Problem details
Return copies of the lines below that mention "surface".

Recorded data
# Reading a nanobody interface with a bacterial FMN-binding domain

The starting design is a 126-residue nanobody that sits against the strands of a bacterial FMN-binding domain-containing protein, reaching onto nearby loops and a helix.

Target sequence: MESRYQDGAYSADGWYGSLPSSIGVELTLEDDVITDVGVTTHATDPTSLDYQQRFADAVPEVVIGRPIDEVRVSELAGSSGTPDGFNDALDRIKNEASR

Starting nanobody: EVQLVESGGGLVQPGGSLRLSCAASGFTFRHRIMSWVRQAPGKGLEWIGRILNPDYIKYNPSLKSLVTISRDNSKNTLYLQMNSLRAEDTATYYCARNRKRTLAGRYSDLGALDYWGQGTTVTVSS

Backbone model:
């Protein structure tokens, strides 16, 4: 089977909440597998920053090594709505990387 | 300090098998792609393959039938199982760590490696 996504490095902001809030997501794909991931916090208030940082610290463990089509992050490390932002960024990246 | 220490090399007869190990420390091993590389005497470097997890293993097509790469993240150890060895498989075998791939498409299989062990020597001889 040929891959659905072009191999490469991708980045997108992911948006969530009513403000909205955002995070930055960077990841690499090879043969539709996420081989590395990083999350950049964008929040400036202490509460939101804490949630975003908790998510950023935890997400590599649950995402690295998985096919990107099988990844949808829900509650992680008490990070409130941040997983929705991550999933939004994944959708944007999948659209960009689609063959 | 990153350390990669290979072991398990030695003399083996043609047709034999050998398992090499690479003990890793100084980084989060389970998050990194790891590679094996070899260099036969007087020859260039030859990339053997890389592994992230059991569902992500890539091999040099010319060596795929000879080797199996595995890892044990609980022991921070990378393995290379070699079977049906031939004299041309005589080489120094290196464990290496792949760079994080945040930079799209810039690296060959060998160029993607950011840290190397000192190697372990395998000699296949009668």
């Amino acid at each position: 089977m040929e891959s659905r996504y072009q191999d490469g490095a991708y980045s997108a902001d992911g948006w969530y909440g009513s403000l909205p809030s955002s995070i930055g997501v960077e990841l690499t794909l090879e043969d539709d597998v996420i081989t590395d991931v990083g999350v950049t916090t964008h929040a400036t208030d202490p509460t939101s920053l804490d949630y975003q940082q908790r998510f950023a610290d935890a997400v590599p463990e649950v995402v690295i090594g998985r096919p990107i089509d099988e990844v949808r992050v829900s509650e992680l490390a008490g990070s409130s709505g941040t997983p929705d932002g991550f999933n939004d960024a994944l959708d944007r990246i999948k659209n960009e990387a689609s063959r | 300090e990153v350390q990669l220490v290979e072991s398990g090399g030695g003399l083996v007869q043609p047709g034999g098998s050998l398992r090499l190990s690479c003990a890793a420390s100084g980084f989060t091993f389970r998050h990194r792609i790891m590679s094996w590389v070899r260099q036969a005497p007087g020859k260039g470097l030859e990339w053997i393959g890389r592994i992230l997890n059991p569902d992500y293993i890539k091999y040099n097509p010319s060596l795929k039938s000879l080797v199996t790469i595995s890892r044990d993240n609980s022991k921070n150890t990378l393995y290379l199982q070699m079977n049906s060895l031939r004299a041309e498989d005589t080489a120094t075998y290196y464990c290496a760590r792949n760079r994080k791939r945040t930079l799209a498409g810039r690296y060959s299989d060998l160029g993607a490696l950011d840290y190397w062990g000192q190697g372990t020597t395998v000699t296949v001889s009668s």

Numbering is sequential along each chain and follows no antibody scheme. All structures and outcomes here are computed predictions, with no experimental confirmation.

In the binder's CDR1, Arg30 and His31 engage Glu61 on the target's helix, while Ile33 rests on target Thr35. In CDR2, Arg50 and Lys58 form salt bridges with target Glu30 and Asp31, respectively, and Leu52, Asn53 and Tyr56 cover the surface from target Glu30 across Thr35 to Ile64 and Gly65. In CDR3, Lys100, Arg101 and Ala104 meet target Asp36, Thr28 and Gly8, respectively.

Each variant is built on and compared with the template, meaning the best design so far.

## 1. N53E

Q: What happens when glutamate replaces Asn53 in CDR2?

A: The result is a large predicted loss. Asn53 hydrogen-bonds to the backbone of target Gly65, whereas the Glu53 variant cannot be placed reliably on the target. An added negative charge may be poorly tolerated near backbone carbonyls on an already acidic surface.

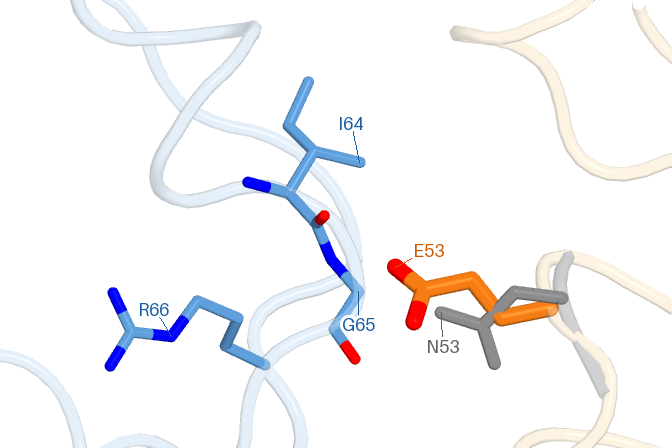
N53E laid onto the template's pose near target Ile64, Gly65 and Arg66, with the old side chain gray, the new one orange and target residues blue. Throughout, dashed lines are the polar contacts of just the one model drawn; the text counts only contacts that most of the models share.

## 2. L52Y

Response to the task
In the binder's CDR1, Arg30 and His31 engage Glu61 on the target's helix, while Ile33 rests on target Thr35. In CDR2, Arg50 and Lys58 form salt bridges with target Glu30 and Asp31, respectively, and Leu52, Asn53 and Tyr56 cover the surface from target Glu30 across Thr35 to Ile64 and Gly65. In CDR3, Lys100, Arg101 and Ala104 meet target Asp36, Thr28 and Gly8, respectively.
A: The result is a large predicted loss. Asn53 hydrogen-bonds to the backbone of target Gly65, whereas the Glu53 variant cannot be placed reliably on the target. An added negative charge may be poorly tolerated near backbone carbonyls on an already acidic surface.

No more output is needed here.